- Task brief
The answer consists solely of the lines running from the one with "Applied to the" through the final line below, transcribed exactly and without any pictures.

**** Information ****

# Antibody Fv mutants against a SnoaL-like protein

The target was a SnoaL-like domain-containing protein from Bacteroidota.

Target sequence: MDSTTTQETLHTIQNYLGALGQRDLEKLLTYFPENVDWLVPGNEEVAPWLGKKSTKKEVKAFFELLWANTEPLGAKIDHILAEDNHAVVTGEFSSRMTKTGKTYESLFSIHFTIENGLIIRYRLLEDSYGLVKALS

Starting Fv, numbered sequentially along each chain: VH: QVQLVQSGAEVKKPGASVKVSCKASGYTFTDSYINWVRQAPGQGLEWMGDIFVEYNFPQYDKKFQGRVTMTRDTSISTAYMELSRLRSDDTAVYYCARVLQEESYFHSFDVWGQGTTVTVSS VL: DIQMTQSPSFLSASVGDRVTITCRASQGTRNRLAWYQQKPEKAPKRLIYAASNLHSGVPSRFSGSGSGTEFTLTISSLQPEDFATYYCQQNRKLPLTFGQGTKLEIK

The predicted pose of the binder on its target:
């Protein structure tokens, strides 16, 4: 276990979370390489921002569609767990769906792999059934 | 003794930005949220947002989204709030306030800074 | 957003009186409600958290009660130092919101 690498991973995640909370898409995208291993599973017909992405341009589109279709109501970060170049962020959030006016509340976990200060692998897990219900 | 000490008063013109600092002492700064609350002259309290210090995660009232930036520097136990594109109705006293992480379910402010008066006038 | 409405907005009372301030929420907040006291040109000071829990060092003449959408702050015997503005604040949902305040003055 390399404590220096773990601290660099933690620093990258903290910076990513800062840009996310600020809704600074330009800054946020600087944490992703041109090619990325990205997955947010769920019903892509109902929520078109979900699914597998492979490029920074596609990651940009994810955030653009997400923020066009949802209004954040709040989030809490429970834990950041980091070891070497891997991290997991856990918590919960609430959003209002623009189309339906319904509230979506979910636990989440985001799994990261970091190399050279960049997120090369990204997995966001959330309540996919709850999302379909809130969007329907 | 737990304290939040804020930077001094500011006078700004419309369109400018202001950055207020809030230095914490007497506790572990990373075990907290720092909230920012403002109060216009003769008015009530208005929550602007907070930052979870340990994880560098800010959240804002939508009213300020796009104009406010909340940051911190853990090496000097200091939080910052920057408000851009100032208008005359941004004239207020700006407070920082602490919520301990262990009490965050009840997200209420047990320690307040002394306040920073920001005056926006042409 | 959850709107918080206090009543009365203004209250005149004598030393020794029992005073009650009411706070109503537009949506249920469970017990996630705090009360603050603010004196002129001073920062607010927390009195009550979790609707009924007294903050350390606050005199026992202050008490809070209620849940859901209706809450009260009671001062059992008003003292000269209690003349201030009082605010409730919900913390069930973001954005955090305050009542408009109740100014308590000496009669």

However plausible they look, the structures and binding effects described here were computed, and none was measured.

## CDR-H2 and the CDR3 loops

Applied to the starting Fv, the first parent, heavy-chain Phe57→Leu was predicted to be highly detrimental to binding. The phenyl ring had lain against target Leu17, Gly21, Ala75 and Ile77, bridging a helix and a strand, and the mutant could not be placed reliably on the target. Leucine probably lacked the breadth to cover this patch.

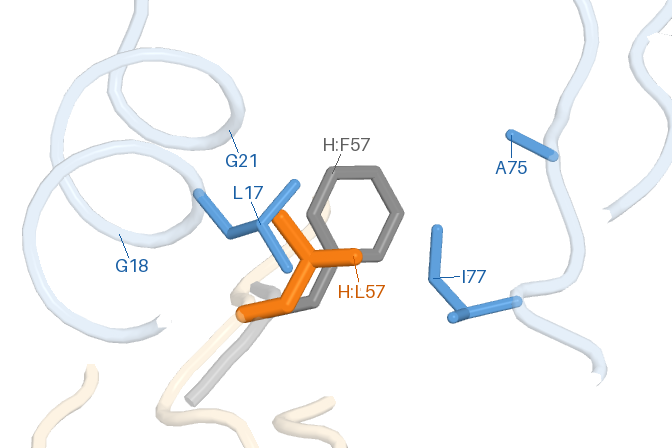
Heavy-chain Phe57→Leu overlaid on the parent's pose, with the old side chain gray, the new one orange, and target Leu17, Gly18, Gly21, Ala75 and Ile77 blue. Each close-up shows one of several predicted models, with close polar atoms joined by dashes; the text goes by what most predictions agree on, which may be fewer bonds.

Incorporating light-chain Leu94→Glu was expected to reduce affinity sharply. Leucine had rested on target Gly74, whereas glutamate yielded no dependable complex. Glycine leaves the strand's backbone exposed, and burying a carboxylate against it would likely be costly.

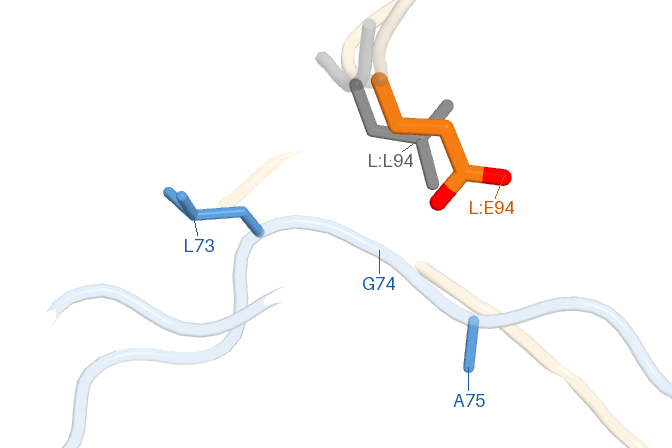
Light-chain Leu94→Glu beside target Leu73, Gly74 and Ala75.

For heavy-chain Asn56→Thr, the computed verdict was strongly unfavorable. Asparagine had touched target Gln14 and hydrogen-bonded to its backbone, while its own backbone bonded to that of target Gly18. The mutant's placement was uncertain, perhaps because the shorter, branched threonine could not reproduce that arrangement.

****

- Output for this exercise
Applied to the starting Fv, the first parent, heavy-chain Phe57→Leu was predicted to be highly detrimental to binding. The phenyl ring had lain against target Leu17, Gly21, Ala75 and Ile77, bridging a helix and a strand, and the mutant could not be placed reliably on the target. Leucine probably lacked the breadth to cover this patch.

Heavy-chain Phe57→Leu overlaid on the parent's pose, with the old side chain gray, the new one orange, and target Leu17, Gly18, Gly21, Ala75 and Ile77 blue. Each close-up shows one of several predicted models, with close polar atoms joined by dashes; the text goes by what most predictions agree on, which may be fewer bonds.

Incorporating light-chain Leu94→Glu was expected to reduce affinity sharply. Leucine had rested on target Gly74, whereas glutamate yielded no dependable complex. Glycine leaves the strand's backbone exposed, and burying a carboxylate against it would likely be costly.

Light-chain Leu94→Glu beside target Leu73, Gly74 and Ala75.

For heavy-chain Asn56→Thr, the computed verdict was strongly unfavorable. Asparagine had touched target Gln14 and hydrogen-bonded to its backbone, while its own backbone bonded to that of target Gly18. The mutant's placement was uncertain, perhaps because the shorter, branched threonine could not reproduce that arrangement.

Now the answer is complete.